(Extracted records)
------------
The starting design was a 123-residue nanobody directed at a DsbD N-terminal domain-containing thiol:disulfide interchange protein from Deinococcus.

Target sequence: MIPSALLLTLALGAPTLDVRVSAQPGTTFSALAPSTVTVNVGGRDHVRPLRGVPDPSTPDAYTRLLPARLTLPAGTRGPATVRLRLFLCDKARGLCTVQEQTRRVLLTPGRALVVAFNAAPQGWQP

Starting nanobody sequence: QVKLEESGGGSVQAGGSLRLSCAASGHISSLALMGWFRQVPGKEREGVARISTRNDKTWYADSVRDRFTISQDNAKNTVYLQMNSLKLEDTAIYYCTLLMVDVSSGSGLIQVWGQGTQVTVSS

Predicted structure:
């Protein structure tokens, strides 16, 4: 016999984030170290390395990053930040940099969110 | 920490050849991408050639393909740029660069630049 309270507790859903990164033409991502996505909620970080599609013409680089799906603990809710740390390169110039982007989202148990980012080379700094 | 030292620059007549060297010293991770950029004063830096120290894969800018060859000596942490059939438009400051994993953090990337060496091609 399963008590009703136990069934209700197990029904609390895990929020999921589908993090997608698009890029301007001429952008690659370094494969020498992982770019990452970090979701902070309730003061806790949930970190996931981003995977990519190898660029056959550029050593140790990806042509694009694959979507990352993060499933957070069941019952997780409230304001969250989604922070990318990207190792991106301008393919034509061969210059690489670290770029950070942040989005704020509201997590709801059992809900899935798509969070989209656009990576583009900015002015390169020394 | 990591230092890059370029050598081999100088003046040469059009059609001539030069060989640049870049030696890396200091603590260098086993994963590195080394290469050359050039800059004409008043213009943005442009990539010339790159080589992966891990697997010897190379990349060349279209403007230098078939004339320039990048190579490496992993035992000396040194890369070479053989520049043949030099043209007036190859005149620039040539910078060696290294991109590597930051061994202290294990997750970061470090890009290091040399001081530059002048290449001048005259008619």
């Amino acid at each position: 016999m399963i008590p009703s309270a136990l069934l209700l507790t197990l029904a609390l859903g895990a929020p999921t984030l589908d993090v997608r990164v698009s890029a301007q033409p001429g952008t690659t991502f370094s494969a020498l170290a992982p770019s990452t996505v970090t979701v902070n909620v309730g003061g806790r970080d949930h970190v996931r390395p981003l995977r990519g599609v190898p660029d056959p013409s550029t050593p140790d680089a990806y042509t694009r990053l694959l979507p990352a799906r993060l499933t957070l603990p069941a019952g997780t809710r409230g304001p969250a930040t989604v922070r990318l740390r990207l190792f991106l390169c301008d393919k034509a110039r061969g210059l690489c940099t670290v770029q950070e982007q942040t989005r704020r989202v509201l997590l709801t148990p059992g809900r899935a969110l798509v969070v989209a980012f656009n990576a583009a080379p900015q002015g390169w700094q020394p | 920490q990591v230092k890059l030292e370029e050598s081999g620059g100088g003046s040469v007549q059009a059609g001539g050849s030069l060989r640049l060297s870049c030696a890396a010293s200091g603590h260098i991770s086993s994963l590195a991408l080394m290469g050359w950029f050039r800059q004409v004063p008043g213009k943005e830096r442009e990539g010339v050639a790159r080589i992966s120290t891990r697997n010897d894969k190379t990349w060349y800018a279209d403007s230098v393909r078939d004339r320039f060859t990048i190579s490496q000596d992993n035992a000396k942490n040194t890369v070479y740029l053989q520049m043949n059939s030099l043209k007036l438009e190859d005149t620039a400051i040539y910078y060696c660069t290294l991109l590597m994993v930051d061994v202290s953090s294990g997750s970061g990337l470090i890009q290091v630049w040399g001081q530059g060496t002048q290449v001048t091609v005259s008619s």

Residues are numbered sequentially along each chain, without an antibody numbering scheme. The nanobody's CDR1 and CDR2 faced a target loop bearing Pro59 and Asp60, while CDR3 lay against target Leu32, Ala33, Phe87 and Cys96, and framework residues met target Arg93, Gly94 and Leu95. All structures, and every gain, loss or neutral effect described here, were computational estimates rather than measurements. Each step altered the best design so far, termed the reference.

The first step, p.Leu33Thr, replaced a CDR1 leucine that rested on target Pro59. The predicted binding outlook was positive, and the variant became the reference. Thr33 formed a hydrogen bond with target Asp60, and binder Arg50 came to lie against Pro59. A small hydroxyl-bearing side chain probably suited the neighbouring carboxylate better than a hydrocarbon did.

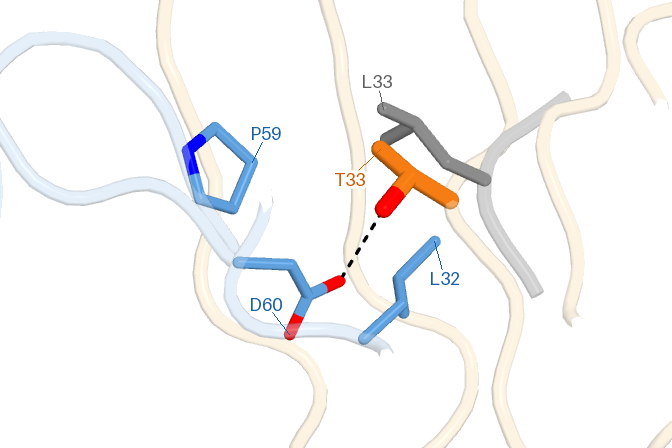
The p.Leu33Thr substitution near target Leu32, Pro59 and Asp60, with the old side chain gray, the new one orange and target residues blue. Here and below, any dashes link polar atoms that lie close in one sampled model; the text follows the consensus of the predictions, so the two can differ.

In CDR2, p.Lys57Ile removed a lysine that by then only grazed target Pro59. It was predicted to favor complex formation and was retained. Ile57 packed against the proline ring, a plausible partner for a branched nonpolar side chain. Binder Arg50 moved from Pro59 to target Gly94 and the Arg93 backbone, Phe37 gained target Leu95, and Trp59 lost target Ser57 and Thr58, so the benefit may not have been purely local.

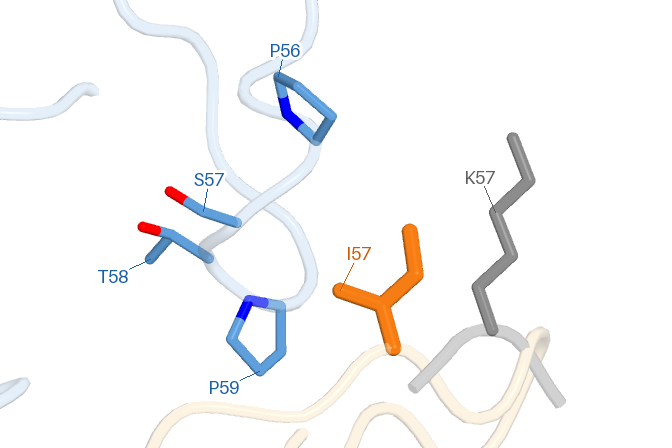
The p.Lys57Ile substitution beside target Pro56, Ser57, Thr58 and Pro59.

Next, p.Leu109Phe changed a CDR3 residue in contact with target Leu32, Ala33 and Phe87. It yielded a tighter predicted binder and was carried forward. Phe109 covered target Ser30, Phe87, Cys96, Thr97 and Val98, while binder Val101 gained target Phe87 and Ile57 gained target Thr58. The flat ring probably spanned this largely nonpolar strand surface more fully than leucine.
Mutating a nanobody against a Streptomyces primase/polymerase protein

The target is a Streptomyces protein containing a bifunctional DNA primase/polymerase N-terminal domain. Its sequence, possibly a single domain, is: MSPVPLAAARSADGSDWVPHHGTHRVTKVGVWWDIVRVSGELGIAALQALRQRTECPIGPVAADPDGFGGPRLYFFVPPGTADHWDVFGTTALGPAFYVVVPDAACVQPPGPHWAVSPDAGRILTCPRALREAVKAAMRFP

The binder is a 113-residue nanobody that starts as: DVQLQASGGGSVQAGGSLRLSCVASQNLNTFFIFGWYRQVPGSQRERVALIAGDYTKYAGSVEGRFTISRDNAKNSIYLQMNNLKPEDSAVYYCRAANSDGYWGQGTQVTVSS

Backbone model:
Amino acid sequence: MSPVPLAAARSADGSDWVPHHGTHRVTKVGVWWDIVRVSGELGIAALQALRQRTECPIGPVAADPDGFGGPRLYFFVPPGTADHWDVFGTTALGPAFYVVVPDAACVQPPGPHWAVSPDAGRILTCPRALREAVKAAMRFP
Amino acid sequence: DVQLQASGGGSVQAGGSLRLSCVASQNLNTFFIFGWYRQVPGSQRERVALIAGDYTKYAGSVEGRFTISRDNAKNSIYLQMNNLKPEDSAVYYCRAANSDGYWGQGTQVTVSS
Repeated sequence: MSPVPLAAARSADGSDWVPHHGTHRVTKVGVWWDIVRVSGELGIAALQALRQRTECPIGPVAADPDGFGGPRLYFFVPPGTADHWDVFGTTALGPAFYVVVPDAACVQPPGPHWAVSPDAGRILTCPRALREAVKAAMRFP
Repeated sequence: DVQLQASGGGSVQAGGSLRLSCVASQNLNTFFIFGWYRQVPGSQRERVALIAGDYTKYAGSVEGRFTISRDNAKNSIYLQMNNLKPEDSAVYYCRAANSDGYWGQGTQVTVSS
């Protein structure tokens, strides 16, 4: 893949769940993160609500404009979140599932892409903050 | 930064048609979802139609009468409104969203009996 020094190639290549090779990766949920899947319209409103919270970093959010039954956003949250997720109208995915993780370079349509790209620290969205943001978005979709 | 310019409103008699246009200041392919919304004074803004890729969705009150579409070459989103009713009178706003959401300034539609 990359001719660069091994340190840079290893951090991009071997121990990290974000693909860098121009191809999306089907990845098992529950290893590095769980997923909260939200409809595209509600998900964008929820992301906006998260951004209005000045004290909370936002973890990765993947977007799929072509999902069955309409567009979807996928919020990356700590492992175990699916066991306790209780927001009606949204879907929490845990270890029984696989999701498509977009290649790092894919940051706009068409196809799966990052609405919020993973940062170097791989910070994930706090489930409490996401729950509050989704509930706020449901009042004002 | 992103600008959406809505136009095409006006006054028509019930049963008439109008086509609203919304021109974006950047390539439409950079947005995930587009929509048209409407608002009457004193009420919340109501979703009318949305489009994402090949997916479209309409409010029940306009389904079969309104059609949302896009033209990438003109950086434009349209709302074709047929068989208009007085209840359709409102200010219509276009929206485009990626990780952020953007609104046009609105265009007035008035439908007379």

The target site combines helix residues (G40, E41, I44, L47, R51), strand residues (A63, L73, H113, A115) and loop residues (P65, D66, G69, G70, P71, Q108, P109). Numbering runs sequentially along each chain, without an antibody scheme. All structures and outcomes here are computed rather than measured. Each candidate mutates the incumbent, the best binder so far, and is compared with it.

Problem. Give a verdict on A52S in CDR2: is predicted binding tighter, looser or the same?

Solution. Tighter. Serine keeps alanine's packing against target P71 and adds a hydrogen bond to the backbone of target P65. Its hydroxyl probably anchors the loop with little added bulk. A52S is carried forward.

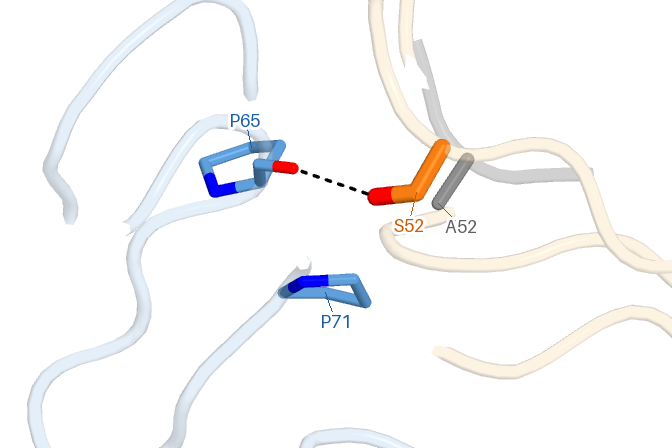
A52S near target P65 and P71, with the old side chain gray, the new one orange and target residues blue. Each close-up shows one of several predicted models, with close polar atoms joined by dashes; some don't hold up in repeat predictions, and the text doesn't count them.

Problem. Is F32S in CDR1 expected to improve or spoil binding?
------------
**Exercise objective**:
Write out each line above with the word "domain".

**Completed task**:
The starting design was a 123-residue nanobody directed at a DsbD N-terminal domain-containing thiol:disulfide interchange protein from Deinococcus.
The target is a Streptomyces protein containing a bifunctional DNA primase/polymerase N-terminal domain. Its sequence, possibly a single domain, is: MSPVPLAAARSADGSDWVPHHGTHRVTKVGVWWDIVRVSGELGIAALQALRQRTECPIGPVAADPDGFGGPRLYFFVPPGTADHWDVFGTTALGPAFYVVVPDAACVQPPGPHWAVSPDAGRILTCPRALREAVKAAMRFP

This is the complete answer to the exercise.